(Items from a dataset)
_ _ _
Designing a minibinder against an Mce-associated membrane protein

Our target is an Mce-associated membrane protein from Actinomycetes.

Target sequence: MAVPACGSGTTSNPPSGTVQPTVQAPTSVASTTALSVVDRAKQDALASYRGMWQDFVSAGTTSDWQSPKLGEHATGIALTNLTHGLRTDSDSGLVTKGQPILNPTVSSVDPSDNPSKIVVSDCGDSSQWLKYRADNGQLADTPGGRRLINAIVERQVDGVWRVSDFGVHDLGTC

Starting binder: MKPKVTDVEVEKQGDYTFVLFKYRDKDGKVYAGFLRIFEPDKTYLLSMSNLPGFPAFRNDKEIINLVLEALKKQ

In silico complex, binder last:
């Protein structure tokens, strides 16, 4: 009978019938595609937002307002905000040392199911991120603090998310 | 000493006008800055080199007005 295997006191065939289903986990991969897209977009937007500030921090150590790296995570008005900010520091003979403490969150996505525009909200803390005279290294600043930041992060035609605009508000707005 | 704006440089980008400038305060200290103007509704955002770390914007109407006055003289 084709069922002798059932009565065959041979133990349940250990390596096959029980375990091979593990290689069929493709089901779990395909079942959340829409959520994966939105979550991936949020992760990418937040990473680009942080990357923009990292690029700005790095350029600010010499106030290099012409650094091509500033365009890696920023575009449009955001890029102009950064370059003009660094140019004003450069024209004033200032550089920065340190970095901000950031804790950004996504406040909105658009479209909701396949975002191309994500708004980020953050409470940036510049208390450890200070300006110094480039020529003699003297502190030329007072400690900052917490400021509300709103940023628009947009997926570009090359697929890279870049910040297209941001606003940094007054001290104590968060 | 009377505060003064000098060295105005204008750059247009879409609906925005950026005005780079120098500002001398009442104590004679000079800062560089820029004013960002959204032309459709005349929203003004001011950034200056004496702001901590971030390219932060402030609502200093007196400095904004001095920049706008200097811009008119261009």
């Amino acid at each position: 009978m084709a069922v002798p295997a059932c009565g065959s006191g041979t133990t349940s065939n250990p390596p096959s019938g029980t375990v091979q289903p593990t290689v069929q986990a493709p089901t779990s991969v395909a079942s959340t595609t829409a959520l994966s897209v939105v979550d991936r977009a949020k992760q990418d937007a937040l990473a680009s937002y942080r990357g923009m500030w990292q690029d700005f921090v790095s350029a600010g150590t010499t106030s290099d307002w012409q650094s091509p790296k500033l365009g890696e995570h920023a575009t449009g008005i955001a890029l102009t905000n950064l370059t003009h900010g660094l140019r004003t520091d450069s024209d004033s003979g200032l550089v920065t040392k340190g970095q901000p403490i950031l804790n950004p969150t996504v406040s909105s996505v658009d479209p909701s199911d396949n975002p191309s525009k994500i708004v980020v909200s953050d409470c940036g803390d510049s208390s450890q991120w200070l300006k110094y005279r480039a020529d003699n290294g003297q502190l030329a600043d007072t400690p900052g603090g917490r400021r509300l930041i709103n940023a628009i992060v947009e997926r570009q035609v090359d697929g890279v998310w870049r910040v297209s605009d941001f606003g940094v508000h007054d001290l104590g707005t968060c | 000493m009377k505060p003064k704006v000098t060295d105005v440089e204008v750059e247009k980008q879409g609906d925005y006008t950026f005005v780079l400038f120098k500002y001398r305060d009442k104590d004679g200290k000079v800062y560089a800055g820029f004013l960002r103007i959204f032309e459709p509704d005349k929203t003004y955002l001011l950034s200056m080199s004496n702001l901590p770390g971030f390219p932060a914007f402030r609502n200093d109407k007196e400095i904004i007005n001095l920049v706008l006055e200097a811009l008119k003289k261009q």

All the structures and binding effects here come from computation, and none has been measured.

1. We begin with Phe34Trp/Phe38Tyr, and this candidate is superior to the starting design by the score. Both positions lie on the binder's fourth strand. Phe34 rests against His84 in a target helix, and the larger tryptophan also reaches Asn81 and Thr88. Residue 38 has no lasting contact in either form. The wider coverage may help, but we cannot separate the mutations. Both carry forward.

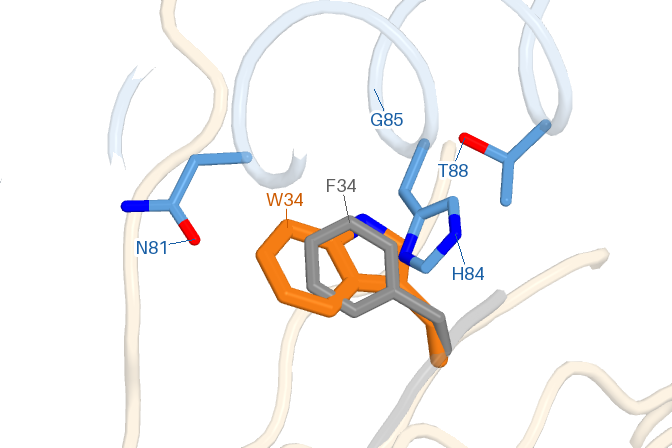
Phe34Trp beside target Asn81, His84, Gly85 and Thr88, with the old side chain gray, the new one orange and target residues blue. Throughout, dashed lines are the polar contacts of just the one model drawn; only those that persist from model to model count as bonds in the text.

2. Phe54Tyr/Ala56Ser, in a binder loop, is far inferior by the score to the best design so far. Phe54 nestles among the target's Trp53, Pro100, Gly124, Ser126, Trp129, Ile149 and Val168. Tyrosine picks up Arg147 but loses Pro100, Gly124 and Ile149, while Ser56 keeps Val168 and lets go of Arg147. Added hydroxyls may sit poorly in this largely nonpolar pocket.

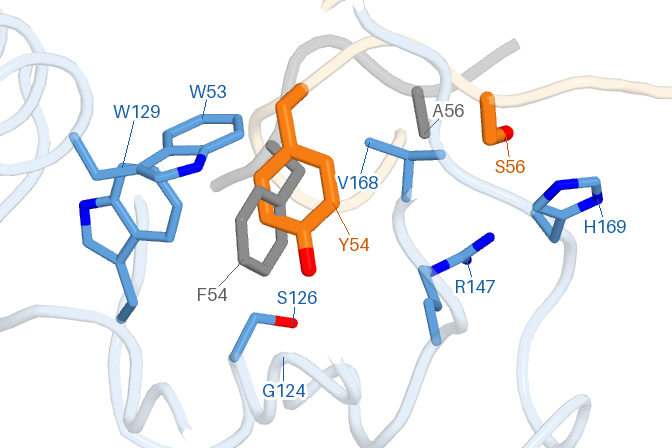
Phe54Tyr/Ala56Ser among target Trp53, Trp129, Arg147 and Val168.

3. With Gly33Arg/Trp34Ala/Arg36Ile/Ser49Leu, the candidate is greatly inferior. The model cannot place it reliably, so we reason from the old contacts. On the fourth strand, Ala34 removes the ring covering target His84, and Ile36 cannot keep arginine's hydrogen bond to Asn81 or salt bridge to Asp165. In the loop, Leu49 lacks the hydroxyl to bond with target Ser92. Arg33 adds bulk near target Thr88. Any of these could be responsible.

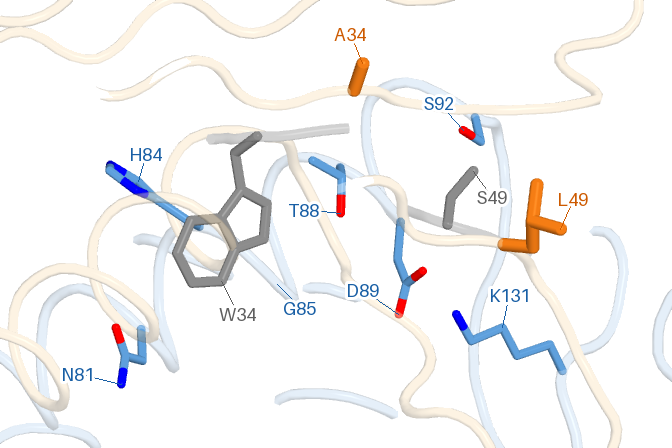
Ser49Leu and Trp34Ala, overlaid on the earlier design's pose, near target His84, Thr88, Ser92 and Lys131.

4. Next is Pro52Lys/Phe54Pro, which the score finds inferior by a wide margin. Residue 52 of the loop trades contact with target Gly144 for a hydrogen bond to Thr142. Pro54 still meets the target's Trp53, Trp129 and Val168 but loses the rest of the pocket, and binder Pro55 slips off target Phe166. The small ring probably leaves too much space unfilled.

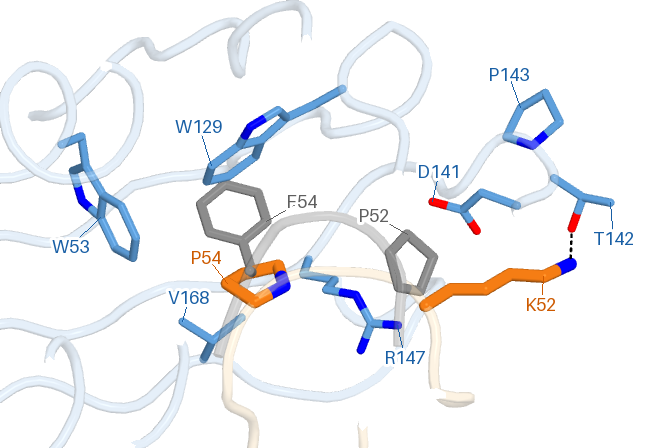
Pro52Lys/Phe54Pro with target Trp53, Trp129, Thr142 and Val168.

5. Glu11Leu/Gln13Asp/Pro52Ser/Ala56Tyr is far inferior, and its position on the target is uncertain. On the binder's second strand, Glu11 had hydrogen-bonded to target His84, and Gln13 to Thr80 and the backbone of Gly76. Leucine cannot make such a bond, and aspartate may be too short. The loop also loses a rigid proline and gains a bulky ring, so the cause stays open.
_ _ _
Transcribe every line from the records above without alteration, and leave out the images.

Designing a minibinder against an Mce-associated membrane protein

Our target is an Mce-associated membrane protein from Actinomycetes.

Target sequence: MAVPACGSGTTSNPPSGTVQPTVQAPTSVASTTALSVVDRAKQDALASYRGMWQDFVSAGTTSDWQSPKLGEHATGIALTNLTHGLRTDSDSGLVTKGQPILNPTVSSVDPSDNPSKIVVSDCGDSSQWLKYRADNGQLADTPGGRRLINAIVERQVDGVWRVSDFGVHDLGTC

Starting binder: MKPKVTDVEVEKQGDYTFVLFKYRDKDGKVYAGFLRIFEPDKTYLLSMSNLPGFPAFRNDKEIINLVLEALKKQ

In silico complex, binder last:
């Protein structure tokens, strides 16, 4: 009978019938595609937002307002905000040392199911991120603090998310 | 000493006008800055080199007005 295997006191065939289903986990991969897209977009937007500030921090150590790296995570008005900010520091003979403490969150996505525009909200803390005279290294600043930041992060035609605009508000707005 | 704006440089980008400038305060200290103007509704955002770390914007109407006055003289 084709069922002798059932009565065959041979133990349940250990390596096959029980375990091979593990290689069929493709089901779990395909079942959340829409959520994966939105979550991936949020992760990418937040990473680009942080990357923009990292690029700005790095350029600010010499106030290099012409650094091509500033365009890696920023575009449009955001890029102009950064370059003009660094140019004003450069024209004033200032550089920065340190970095901000950031804790950004996504406040909105658009479209909701396949975002191309994500708004980020953050409470940036510049208390450890200070300006110094480039020529003699003297502190030329007072400690900052917490400021509300709103940023628009947009997926570009090359697929890279870049910040297209941001606003940094007054001290104590968060 | 009377505060003064000098060295105005204008750059247009879409609906925005950026005005780079120098500002001398009442104590004679000079800062560089820029004013960002959204032309459709005349929203003004001011950034200056004496702001901590971030390219932060402030609502200093007196400095904004001095920049706008200097811009008119261009």
């Amino acid at each position: 009978m084709a069922v002798p295997a059932c009565g065959s006191g041979t133990t349940s065939n250990p390596p096959s019938g029980t375990v091979q289903p593990t290689v069929q986990a493709p089901t779990s991969v395909a079942s959340t595609t829409a959520l994966s897209v939105v979550d991936r977009a949020k992760q990418d937007a937040l990473a680009s937002y942080r990357g923009m500030w990292q690029d700005f921090v790095s350029a600010g150590t010499t106030s290099d307002w012409q650094s091509p790296k500033l365009g890696e995570h920023a575009t449009g008005i955001a890029l102009t905000n950064l370059t003009h900010g660094l140019r004003t520091d450069s024209d004033s003979g200032l550089v920065t040392k340190g970095q901000p403490i950031l804790n950004p969150t996504v406040s909105s996505v658009d479209p909701s199911d396949n975002p191309s525009k994500i708004v980020v909200s953050d409470c940036g803390d510049s208390s450890q991120w200070l300006k110094y005279r480039a020529d003699n290294g003297q502190l030329a600043d007072t400690p900052g603090g917490r400021r509300l930041i709103n940023a628009i992060v947009e997926r570009q035609v090359d697929g890279v998310w870049r910040v297209s605009d941001f606003g940094v508000h007054d001290l104590g707005t968060c | 000493m009377k505060p003064k704006v000098t060295d105005v440089e204008v750059e247009k980008q879409g609906d925005y006008t950026f005005v780079l400038f120098k500002y001398r305060d009442k104590d004679g200290k000079v800062y560089a800055g820029f004013l960002r103007i959204f032309e459709p509704d005349k929203t003004y955002l001011l950034s200056m080199s004496n702001l901590p770390g971030f390219p932060a914007f402030r609502n200093d109407k007196e400095i904004i007005n001095l920049v706008l006055e200097a811009l008119k003289k261009q």

All the structures and binding effects here come from computation, and none has been measured.

1. We begin with Phe34Trp/Phe38Tyr, and this candidate is superior to the starting design by the score. Both positions lie on the binder's fourth strand. Phe34 rests against His84 in a target helix, and the larger tryptophan also reaches Asn81 and Thr88. Residue 38 has no lasting contact in either form. The wider coverage may help, but we cannot separate the mutations. Both carry forward.

Phe34Trp beside target Asn81, His84, Gly85 and Thr88, with the old side chain gray, the new one orange and target residues blue. Throughout, dashed lines are the polar contacts of just the one model drawn; only those that persist from model to model count as bonds in the text.

2. Phe54Tyr/Ala56Ser, in a binder loop, is far inferior by the score to the best design so far. Phe54 nestles among the target's Trp53, Pro100, Gly124, Ser126, Trp129, Ile149 and Val168. Tyrosine picks up Arg147 but loses Pro100, Gly124 and Ile149, while Ser56 keeps Val168 and lets go of Arg147. Added hydroxyls may sit poorly in this largely nonpolar pocket.

Phe54Tyr/Ala56Ser among target Trp53, Trp129, Arg147 and Val168.

3. With Gly33Arg/Trp34Ala/Arg36Ile/Ser49Leu, the candidate is greatly inferior. The model cannot place it reliably, so we reason from the old contacts. On the fourth strand, Ala34 removes the ring covering target His84, and Ile36 cannot keep arginine's hydrogen bond to Asn81 or salt bridge to Asp165. In the loop, Leu49 lacks the hydroxyl to bond with target Ser92. Arg33 adds bulk near target Thr88. Any of these could be responsible.

Ser49Leu and Trp34Ala, overlaid on the earlier design's pose, near target His84, Thr88, Ser92 and Lys131.

4. Next is Pro52Lys/Phe54Pro, which the score finds inferior by a wide margin. Residue 52 of the loop trades contact with target Gly144 for a hydrogen bond to Thr142. Pro54 still meets the target's Trp53, Trp129 and Val168 but loses the rest of the pocket, and binder Pro55 slips off target Phe166. The small ring probably leaves too much space unfilled.

Pro52Lys/Phe54Pro with target Trp53, Trp129, Thr142 and Val168.

5. Glu11Leu/Gln13Asp/Pro52Ser/Ala56Tyr is far inferior, and its position on the target is uncertain. On the binder's second strand, Glu11 had hydrogen-bonded to target His84, and Gln13 to Thr80 and the backbone of Gly76. Leucine cannot make such a bond, and aspartate may be too short. The loop also loses a rigid proline and gains a bulky ring, so the cause stays open.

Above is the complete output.